> [ASSIGNED TASK]: Go through the listing below. Copy each line that has the string "charge".

> [GIVEN DATA]:
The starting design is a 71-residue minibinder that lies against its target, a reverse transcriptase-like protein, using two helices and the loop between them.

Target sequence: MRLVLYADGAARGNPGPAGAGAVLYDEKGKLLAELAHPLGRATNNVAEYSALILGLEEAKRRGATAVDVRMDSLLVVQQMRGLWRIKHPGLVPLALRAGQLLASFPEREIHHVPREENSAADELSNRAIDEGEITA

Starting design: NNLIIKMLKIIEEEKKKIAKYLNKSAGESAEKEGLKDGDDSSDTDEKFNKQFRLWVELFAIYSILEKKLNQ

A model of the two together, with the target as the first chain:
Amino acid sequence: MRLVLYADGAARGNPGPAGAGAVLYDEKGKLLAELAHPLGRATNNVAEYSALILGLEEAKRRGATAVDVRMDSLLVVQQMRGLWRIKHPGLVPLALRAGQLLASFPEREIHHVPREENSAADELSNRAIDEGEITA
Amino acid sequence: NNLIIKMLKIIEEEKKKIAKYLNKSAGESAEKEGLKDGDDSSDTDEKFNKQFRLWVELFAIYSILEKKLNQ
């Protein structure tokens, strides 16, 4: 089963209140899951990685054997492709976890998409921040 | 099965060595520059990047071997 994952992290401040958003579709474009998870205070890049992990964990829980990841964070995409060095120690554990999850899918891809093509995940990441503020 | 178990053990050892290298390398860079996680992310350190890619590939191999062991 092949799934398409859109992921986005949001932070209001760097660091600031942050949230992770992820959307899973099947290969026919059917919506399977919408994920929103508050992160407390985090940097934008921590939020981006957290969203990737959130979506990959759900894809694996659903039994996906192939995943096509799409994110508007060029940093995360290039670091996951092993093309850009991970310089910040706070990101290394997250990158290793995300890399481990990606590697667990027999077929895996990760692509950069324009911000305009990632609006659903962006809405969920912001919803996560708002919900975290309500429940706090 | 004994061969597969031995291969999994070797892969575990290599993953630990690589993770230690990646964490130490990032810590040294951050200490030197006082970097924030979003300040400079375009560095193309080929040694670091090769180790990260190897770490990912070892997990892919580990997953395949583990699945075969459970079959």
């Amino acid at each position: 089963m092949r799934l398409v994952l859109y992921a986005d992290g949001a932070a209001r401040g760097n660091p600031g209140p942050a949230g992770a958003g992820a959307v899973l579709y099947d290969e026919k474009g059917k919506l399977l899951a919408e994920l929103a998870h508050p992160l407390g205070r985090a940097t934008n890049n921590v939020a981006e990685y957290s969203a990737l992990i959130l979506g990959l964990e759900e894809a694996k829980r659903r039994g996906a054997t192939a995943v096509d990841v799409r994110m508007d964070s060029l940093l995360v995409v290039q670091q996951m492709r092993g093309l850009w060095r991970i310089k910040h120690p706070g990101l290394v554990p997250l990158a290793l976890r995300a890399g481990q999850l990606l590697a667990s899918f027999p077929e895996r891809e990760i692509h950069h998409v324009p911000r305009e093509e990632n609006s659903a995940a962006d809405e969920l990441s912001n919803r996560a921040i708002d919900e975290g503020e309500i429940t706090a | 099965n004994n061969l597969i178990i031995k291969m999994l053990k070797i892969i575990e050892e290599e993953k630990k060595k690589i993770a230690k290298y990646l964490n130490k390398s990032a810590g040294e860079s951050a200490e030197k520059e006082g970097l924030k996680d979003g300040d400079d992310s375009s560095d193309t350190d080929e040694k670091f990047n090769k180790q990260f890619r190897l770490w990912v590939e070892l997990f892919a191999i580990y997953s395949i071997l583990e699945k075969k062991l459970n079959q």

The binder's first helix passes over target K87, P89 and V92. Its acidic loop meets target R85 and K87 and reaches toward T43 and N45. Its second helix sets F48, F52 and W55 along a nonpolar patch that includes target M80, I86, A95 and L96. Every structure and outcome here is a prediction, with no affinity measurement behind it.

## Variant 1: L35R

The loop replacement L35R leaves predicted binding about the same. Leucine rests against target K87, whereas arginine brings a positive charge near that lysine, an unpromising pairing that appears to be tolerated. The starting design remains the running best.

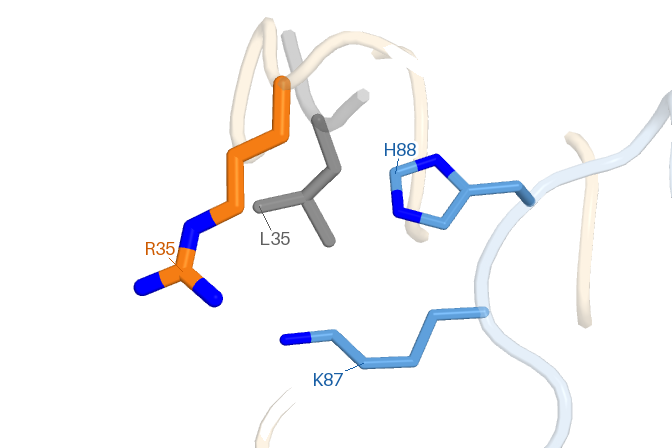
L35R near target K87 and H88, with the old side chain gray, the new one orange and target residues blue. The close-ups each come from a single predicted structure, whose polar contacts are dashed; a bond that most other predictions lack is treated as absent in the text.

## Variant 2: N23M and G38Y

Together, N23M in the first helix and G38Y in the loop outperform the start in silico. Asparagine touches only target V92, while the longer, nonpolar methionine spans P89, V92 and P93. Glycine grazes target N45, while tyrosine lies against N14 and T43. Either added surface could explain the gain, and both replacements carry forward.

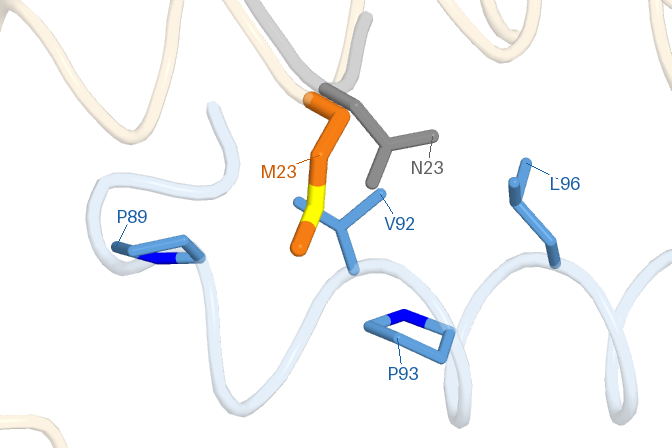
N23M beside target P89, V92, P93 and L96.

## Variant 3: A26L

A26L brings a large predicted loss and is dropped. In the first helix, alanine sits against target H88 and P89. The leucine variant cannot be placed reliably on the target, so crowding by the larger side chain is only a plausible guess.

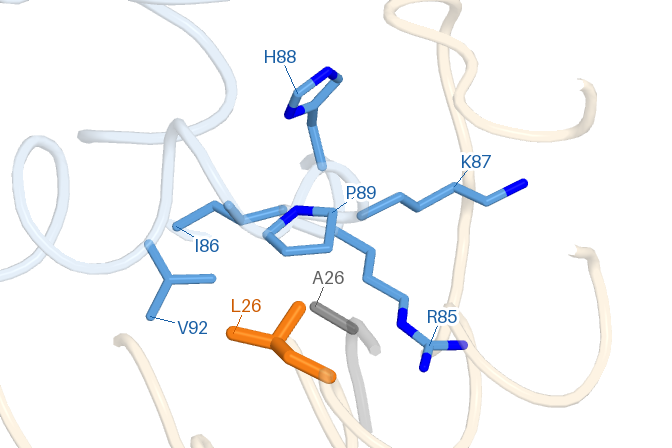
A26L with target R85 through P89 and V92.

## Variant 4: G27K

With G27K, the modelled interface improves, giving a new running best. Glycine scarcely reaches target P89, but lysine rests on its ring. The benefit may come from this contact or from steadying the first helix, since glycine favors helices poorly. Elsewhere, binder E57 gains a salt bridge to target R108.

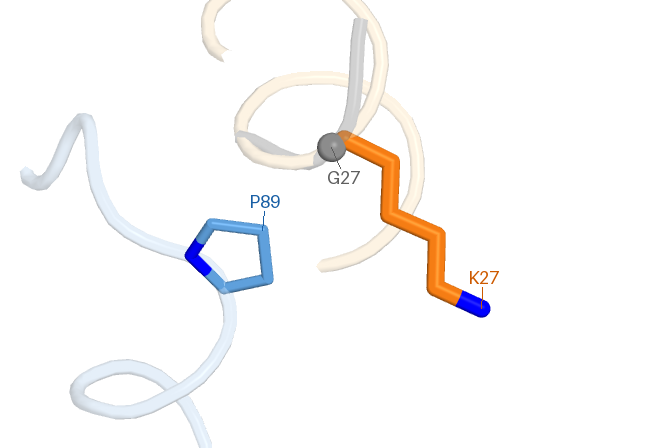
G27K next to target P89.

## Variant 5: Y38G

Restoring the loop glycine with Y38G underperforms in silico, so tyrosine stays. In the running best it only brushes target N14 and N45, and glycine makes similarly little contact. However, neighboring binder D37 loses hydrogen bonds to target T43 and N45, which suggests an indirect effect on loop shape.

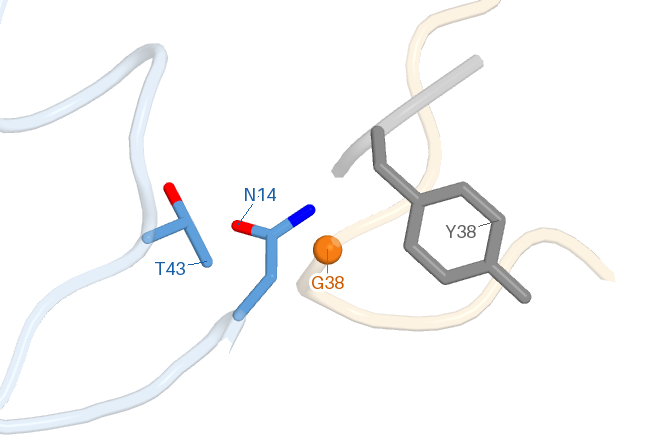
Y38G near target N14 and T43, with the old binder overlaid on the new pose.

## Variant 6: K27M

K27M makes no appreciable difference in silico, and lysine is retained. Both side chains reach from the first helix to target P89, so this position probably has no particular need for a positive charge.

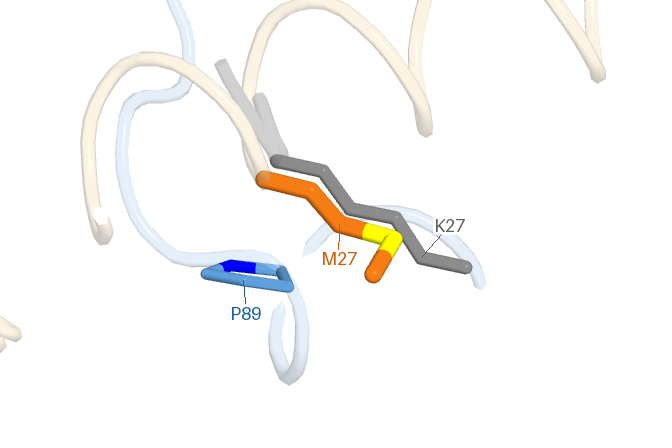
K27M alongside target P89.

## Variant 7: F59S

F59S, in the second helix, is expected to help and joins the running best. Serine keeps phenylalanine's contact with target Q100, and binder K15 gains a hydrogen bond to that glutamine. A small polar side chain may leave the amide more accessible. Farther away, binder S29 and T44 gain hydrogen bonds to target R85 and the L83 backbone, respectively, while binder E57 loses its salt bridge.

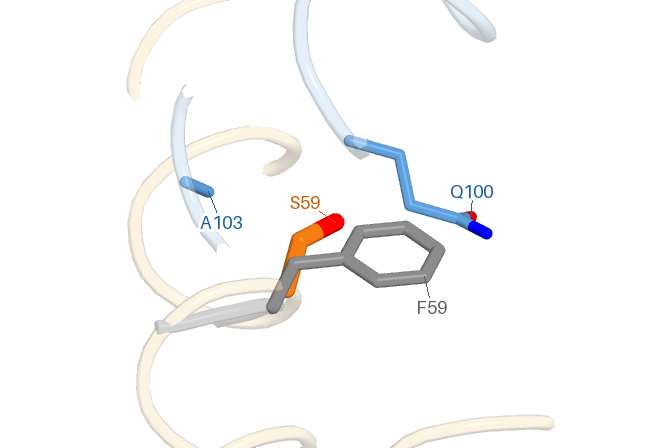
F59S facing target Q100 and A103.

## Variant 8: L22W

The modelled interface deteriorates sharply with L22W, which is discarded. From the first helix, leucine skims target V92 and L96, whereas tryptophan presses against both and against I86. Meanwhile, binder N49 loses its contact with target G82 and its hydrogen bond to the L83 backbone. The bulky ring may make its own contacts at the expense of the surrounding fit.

> [RESPONSE]:
The loop replacement L35R leaves predicted binding about the same. Leucine rests against target K87, whereas arginine brings a positive charge near that lysine, an unpromising pairing that appears to be tolerated. The starting design remains the running best.
K27M makes no appreciable difference in silico, and lysine is retained. Both side chains reach from the first helix to target P89, so this position probably has no particular need for a positive charge.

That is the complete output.